今後、指針案の内容に関して協議していくとともに、誰もが「20時に完全退庁できる」職場体制の確立をめざし、必要な部署に必要な人員配置を求めた人員確保・職場改善要求の取り組みに組合は力を注いでいきます。その中で、早急に年間360時間超の時間外勤務を強いられている職員が一人もいなくなることをめざしています。総論的な流れは以上のとおりですが、各論となる時差出勤とフレックスタイム制について少し触れてみます。
東京都は11日、ラッシュ時間帯の混雑を緩和し満員電車を解消するため、計約260の企業や自治体などが時差出勤に集中的に取り組む「時差Biz(ビズ)」のキャンペーンを始めた。期間は25日まで。早朝に臨時電車が運行されるほか、時差出勤した人への特典もある。満員電車の解消は、小池百合子知事が昨年夏の知事選で掲げた公約の一つ。環境相時代に仕掛けた夏の軽装「クールビズ」にちなんで名付けた。

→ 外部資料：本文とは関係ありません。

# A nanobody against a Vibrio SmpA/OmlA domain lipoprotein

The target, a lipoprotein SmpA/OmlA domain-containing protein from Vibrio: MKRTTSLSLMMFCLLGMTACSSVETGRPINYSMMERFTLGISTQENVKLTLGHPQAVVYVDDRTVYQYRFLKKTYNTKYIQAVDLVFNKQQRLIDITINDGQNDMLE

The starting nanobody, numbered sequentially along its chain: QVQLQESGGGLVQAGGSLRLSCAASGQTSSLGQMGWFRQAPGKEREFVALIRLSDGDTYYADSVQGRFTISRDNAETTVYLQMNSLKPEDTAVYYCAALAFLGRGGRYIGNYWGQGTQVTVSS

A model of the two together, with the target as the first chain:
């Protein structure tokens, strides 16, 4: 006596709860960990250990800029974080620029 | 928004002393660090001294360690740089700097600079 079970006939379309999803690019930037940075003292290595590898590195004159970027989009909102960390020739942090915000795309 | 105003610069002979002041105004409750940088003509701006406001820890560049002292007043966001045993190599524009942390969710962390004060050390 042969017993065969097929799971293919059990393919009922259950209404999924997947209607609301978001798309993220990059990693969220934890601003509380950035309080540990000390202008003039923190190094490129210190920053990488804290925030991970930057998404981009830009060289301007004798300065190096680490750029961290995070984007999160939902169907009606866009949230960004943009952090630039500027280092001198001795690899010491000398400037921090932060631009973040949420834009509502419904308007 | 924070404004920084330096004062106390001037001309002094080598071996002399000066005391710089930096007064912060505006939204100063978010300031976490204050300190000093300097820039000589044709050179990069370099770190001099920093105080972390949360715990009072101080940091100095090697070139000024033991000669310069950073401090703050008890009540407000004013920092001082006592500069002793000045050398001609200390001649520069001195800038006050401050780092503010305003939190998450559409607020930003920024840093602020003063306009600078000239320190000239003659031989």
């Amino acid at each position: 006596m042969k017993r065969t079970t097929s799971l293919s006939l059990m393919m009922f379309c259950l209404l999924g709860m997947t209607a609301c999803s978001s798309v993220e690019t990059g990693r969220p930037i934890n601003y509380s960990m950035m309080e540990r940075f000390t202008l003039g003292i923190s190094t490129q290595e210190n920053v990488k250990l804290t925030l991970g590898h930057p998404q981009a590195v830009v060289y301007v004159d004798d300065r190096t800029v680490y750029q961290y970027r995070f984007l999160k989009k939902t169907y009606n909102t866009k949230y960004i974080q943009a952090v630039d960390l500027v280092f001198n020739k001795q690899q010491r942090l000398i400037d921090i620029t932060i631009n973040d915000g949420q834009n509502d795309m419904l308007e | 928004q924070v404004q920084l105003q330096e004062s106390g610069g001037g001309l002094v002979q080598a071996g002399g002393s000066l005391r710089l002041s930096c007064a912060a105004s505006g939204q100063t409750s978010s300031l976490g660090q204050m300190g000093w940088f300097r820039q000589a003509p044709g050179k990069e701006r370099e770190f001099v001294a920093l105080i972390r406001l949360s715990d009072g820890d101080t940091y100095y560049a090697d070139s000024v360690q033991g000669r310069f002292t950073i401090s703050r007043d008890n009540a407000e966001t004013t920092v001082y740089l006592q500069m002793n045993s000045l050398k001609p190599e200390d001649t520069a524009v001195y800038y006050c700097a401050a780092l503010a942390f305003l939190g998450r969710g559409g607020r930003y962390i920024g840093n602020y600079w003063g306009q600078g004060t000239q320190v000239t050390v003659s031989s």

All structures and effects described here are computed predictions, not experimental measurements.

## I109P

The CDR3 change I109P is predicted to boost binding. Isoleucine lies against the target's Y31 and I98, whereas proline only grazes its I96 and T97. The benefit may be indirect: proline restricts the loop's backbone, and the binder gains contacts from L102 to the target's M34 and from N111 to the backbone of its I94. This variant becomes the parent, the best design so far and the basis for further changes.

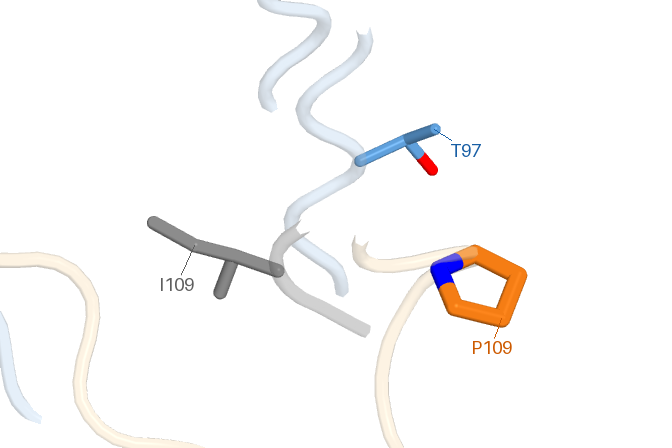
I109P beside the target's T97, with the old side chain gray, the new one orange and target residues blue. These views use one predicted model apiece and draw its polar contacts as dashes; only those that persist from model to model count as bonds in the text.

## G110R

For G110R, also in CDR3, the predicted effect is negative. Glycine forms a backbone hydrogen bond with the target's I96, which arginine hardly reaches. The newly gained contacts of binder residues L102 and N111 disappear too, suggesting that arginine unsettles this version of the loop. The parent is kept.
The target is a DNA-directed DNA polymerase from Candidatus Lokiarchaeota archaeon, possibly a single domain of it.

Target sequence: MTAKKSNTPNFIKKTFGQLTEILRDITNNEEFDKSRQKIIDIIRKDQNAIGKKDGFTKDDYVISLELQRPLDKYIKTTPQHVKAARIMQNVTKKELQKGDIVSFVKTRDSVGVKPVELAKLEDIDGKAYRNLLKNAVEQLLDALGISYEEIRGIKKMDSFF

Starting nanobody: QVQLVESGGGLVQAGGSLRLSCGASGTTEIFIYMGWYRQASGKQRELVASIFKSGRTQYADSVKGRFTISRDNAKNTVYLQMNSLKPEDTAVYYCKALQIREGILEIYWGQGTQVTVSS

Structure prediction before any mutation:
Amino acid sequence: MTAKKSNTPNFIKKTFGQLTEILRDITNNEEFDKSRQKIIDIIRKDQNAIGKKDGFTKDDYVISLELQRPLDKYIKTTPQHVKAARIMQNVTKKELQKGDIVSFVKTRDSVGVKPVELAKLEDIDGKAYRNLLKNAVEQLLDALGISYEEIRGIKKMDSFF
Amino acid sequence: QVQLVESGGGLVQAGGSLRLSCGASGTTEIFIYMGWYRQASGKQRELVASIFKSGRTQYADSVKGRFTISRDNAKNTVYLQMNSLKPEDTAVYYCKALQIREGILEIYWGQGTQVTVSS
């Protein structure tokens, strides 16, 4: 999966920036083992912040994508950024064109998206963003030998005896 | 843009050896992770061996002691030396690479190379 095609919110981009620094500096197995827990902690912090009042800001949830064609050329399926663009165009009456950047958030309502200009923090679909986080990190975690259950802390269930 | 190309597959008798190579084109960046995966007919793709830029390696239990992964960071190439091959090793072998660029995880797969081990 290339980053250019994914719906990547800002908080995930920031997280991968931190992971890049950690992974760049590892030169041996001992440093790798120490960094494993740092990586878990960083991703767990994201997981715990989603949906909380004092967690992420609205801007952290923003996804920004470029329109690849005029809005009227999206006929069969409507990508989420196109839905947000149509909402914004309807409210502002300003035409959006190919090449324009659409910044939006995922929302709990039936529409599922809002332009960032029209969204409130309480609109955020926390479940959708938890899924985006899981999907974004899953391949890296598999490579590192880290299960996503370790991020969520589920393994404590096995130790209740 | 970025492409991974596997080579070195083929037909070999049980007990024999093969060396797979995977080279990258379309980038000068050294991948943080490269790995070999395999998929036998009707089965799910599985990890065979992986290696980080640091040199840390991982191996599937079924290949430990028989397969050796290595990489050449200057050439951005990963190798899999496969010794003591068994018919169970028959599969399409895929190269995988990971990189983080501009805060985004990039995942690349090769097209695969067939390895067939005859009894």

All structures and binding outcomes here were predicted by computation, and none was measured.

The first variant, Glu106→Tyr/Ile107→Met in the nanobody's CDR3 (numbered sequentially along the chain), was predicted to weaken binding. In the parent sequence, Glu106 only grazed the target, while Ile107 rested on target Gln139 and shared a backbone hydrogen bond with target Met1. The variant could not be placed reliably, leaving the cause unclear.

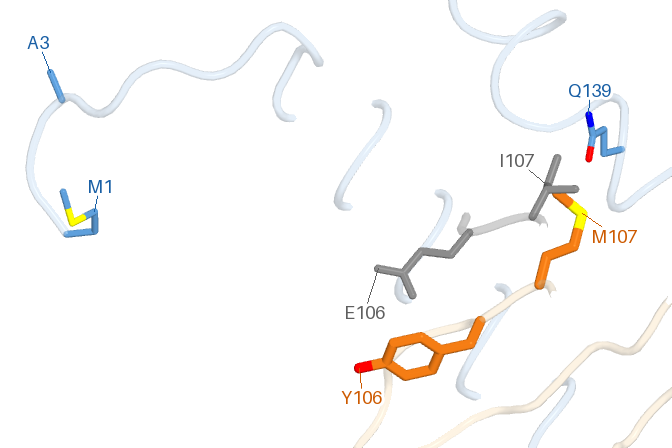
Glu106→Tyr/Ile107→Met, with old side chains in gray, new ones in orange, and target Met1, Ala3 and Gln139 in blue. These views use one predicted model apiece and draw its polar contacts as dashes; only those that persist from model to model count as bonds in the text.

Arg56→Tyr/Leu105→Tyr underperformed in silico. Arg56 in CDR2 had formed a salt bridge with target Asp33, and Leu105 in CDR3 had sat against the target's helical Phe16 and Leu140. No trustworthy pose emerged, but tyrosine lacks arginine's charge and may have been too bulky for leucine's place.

3年後に迫った東京五輪・パラリンピックの期間中、都心の混雑を緩和する狙いもあり、来年度以降も実施予定という。東急電鉄は田園都市線(渋谷―中央林間)で平日午前6時台に臨時特急「時差Bizライナー」を21日まで運転。東京メトロも午前6時台に増発する。都営地下鉄では平日、早朝やラッシュ後の時間帯に都庁前駅などで専用端末にIC定期券をかざすと、ポイントが付与され、抽選で景品が当たる。参加企業や自治体はフレックスタイム制や、出勤せずに自宅などで働くテレワークを推進する。【日本経済新聞2017年7月11日】
上記報道のとおり小池都知事が推奨する「時差Biz」、つまり時差出勤は主に満員電車解消のために打ち出されています。私どもの市では紹介した「職員の時間外勤務に関する指針(案)」の中に時差勤務制度のことが盛り込まれ、時間外勤務縮減策の一つとして検討しています。導入する目的は「柔軟な勤務時間の設定を可能とすることにより時間外勤務の縮減を図り、職員の健康を保持してワーク・ライフ・バランスを推進する」としています。

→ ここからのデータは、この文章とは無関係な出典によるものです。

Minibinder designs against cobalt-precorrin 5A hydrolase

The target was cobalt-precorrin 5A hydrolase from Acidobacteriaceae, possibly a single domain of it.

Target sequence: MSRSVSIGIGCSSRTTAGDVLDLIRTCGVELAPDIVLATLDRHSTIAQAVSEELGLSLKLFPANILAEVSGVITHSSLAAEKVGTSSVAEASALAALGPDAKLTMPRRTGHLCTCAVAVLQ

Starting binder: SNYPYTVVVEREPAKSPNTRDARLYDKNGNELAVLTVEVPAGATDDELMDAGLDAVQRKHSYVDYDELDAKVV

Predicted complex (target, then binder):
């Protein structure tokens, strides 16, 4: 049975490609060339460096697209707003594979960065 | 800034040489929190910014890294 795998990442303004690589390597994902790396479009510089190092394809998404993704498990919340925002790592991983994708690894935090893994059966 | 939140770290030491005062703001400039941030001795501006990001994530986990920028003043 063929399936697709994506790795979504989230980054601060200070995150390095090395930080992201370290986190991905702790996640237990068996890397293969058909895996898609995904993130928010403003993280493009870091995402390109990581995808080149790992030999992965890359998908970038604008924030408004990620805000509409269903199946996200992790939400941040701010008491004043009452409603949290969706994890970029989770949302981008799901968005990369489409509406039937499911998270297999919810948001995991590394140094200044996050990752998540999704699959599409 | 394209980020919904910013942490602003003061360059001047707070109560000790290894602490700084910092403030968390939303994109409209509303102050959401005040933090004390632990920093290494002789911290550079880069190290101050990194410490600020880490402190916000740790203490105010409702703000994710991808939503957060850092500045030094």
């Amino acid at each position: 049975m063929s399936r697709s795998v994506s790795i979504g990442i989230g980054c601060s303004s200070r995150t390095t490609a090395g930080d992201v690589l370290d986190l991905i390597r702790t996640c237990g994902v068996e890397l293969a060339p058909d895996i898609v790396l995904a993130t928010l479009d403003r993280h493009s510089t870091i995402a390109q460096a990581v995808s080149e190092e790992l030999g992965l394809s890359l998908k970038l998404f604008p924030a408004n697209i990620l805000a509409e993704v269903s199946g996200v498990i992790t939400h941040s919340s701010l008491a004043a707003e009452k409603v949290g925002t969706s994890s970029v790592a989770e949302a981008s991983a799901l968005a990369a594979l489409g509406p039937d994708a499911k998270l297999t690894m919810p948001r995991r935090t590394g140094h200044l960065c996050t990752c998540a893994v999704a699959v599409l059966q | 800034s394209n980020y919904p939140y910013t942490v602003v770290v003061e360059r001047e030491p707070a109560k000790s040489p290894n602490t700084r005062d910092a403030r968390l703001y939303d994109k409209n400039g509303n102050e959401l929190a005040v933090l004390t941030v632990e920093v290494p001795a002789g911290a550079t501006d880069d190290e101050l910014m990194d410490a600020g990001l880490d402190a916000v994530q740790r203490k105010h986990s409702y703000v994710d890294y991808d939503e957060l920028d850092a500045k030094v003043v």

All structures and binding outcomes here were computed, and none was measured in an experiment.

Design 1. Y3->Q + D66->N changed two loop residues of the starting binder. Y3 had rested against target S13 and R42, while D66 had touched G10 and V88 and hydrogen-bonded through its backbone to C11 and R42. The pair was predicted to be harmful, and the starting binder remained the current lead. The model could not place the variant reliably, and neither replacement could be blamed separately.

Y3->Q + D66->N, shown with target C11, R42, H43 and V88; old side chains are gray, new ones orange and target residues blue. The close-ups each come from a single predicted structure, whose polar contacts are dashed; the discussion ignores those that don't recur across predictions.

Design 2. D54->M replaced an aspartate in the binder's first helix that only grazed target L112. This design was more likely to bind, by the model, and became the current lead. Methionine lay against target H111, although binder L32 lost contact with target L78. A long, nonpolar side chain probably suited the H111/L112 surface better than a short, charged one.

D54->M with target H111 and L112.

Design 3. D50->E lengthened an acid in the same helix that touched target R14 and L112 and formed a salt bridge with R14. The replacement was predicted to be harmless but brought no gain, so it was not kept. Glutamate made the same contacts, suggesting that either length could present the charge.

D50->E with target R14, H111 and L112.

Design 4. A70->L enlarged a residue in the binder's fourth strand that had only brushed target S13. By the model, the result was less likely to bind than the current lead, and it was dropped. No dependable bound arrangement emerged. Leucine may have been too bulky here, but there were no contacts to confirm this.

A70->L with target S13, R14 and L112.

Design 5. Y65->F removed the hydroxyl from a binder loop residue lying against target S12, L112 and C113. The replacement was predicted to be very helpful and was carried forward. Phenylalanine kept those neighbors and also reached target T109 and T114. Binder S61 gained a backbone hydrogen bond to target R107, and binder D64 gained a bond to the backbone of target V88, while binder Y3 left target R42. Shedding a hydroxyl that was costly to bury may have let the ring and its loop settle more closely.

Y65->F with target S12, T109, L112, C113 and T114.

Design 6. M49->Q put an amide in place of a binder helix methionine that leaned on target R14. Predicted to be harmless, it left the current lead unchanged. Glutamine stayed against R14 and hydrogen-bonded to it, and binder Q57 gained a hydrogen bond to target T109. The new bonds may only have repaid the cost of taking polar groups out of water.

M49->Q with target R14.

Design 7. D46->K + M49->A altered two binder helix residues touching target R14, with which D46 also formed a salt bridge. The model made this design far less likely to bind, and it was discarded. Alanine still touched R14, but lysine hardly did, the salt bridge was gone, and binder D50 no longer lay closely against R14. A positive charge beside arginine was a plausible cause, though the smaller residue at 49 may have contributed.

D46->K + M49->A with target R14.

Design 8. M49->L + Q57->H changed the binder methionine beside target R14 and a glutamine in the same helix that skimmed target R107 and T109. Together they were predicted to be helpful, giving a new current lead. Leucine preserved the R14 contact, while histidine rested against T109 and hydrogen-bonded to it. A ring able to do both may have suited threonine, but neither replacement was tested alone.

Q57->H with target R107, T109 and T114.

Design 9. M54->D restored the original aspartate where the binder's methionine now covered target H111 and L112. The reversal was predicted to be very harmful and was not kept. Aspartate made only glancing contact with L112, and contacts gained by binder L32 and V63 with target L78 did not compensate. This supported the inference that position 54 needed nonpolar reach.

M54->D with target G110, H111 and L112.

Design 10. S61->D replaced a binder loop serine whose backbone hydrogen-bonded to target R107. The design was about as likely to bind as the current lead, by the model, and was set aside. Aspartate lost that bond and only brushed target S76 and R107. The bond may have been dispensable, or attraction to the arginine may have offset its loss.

所定の勤務時間外に会議、住民説明会、工事立ち合い、作業、啓発活動等の業務がある場合、所属長の許可を得た上で時差勤務できるような制度案が想定されています。恒常的な業務に対応したものではなく、あくまでも臨時的な業務に当たる際、時差勤務を利用できるような制度を検討しています。実施に移す際は上記の確認のとおり労使協議した上、労使合意を前提としているため、組合執行部内での議論を始めています。
やはり業務の総量自体が多い職場では、なかなか時差勤務制度は利用できないのだろうと見ています。それにも関わらず、時間外勤務「縮減ありき」で時差勤務しなければならないような雰囲気が強まってしまうと、ますます密度の濃い仕事に追われることになります。時差勤務したため、職場で手が回らない仕事を自宅に持ち帰るようなサービス残業につながる恐れもあります。
また、仕事量からすれば時差勤務制度を利用しやすい職場でも、時間外勤務手当を減らすことが主目的となり、強要されていくことも望ましい話ではありません。夜に会議を控え、午前中はゆっくり休みたい場合、有給休暇を取得すれば済む話です。このような点を危惧する意見が執行委員会の中では示されていますが、市当局側の案は「本人の申出によって利用できる」という選択制を基本に考えているようです。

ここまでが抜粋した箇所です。